A functional sessile droplet containing buoyant colloids (ubiquitous in applications like chemical sensors, drug delivery systems, and nanoreactors) forms self-assembled aggregates. The particles initially dispersed over the entire drop-flocculates at the center. We attribute the formation of such aggregates to the finite radius of curvature of the drop and the buoyant nature of particles. Initially, larger particles rise to the top of the droplet (due to higher buoyancy force), and later the smaller particles join the league, leading to the graded size distribution of the central aggregate. This can be used to segregate polydisperse hollow spheres based on size. The proposed scaling analysis unveils insights into the distinctive particle transport during evaporation. However, the formation of prominent aggregates can be detrimental in applications like spray painting, sprinkling of pesticides, washing, coating, lubrication, etc. One way to avoid the central aggregate is to spread the droplets completely (contact angle ~ 00), thus theoretically creating an infinite radius of curvature leading to uniform deposition of buoyant particles. Practically, this requires a highly hydrophilic surface, and even a small inhomogeneity on the surface would pin the droplet giving it a finite radius of curvature. Here, we demonstrate using non-intrusive vapor mediated Marangoni convection (Velocity scale ~ O(103) higher than the evaporation-driven convection) can be vital to an efficient and on-demand manipulation of the suspended micro-objects. The interplay of surface tension and buoyancy force results in the transformation of flow inside the droplet leads to spatiotemporal disbanding of agglomeration at the center of the droplet.

Enhancement of mixing in a viscous, non-volatile droplet using a contact-free vapor-mediated interaction.

Mixing at small fluidic length scales is especially challenging in viscous and non-volatile droplets frequently encountered in bio-chemical assays. In situ methods of mixing, which depend on diffusion or evaporation-driven capillary flow, are typically slow and inefficient, while thermal or electro-capillary methods that are either complicated to implement or may cause sample denaturing. This article demonstrates an enhanced mixing timescale in a sessile droplet of glycerol by simply introducing a droplet of ethanol in its near vicinity. The fast evaporation of ethanol introduces molecules in the proximity of the glycerol droplet, which are preferentially adsorbed (more on the side closer to ethanol) creating a gradient of surface tension driving the Marangoni convection in the droplet. We conclusively show that for the given volume of the droplet, the mixing time reduces by ∼10 hours due to the vapour-mediated Marangoni convection. Simple scaling arguments are used to predict the enhancement of the mixing timescale. Experimental evidence obtained from fluorescence imaging is used to quantify mixing and validate the analytical results. This is the first proof of concept of enhanced mixing in a viscous, sessile droplet using the vapour mediation technique.

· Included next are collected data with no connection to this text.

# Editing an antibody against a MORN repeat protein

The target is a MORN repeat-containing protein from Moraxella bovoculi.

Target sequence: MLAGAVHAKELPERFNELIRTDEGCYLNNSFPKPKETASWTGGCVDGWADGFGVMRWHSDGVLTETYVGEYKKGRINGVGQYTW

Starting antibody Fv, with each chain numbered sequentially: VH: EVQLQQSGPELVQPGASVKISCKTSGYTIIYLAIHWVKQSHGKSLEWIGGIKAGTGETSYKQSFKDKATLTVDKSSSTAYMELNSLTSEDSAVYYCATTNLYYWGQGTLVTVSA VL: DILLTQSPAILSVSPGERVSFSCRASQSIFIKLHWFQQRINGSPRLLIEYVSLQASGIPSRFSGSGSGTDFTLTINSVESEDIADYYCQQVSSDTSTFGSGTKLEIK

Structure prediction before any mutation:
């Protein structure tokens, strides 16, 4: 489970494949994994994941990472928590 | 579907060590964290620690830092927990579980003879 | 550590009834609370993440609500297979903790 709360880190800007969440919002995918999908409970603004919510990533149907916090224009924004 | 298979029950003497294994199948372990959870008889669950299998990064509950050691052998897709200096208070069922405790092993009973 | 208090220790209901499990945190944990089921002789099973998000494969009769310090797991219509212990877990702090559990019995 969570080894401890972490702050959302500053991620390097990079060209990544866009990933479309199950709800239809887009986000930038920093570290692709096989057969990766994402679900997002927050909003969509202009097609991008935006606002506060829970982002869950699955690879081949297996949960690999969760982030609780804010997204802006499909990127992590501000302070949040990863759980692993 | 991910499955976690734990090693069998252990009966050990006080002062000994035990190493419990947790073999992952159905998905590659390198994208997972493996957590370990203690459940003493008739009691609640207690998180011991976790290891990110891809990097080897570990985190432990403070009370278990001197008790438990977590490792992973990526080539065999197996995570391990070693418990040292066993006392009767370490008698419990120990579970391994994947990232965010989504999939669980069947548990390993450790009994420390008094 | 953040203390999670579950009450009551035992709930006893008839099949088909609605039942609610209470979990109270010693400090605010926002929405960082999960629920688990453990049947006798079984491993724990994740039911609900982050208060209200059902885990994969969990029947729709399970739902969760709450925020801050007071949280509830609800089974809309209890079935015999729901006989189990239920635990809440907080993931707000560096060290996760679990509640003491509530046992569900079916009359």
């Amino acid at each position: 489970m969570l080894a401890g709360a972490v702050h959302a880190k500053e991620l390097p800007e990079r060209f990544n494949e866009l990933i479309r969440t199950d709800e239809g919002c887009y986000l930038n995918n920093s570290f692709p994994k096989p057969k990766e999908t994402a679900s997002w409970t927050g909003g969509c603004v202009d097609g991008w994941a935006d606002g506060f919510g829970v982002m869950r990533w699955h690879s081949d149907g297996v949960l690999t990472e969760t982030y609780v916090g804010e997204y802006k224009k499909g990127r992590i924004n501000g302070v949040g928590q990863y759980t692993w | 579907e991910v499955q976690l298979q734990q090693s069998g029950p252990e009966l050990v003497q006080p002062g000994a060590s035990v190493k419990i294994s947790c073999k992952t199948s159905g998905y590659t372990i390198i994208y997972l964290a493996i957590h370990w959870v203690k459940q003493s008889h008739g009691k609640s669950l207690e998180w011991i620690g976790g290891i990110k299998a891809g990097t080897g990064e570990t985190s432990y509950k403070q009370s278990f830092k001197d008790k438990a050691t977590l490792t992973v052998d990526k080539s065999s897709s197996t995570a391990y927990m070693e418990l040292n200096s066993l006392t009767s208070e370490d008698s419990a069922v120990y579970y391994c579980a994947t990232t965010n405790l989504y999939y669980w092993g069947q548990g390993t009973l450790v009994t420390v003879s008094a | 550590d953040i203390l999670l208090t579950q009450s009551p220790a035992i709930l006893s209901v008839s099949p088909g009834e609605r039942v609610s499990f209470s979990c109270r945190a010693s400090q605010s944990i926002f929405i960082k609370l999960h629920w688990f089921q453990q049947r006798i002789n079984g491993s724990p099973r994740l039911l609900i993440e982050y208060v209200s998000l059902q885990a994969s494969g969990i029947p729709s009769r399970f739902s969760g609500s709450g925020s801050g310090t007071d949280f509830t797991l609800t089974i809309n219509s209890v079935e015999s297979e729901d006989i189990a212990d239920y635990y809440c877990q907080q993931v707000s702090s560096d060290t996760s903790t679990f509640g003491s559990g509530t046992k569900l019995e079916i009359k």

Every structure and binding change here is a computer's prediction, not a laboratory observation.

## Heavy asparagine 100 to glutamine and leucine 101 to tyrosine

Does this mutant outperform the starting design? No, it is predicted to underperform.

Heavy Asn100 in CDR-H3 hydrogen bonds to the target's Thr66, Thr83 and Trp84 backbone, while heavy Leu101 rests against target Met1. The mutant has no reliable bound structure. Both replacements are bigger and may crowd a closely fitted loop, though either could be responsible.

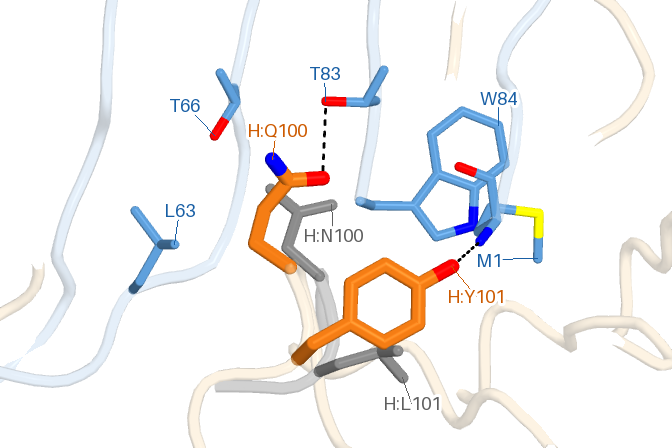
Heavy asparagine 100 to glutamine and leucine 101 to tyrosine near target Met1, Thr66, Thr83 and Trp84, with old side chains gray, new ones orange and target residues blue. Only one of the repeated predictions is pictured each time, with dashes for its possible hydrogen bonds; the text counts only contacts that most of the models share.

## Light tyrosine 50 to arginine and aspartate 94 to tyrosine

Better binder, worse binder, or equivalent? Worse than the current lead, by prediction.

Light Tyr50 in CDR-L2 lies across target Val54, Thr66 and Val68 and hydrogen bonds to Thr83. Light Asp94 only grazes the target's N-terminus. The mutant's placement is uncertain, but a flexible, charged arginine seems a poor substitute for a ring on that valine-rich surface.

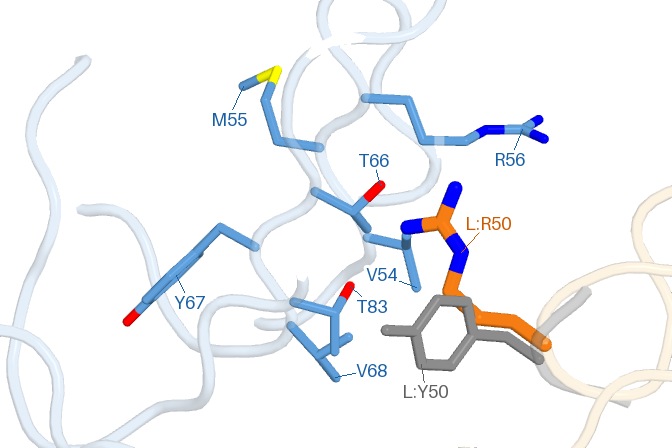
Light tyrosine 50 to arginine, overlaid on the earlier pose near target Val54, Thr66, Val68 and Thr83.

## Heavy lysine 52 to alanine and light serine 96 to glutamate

Controlling self-assembly and buckling in nano fluid droplets through vapour mediated interaction of adjacent droplets.

HYPOTHESIS: Sessile droplets of contrasting volatilities can communicate via long range (∼O (1) mm) vapour-mediated interactions which allow the remote control of the flow driven self-assembly of nanoparticles in the drop of lower volatility. This allows morphological control of the buckling instability observed in evaporating nanofluid droplets. EXPERIMENTS: A nanofluid droplet is dispensed adjacent to an ethanol droplet. Asymmetrical adsorption induced Marangoni flow (∼O (1) mm/s) internally segregates the particle population. Particle aggregation occurs preferentially on one side of the droplet leaving the other side to develop a relatively weaker shell which buckles under the effect of evaporation driven capillary pressure. FINDINGS: The inter-droplet distance is varied to demonstrate the effect on the precipitate shape (flatter to dome shaped) and the location of the buckling (top to side). In addition to being a simple template for hierarchical self-assembly, the presented exposition also promises to enhance mixing rates (∼1000 times) in droplet-based bioassays with minimal contamination.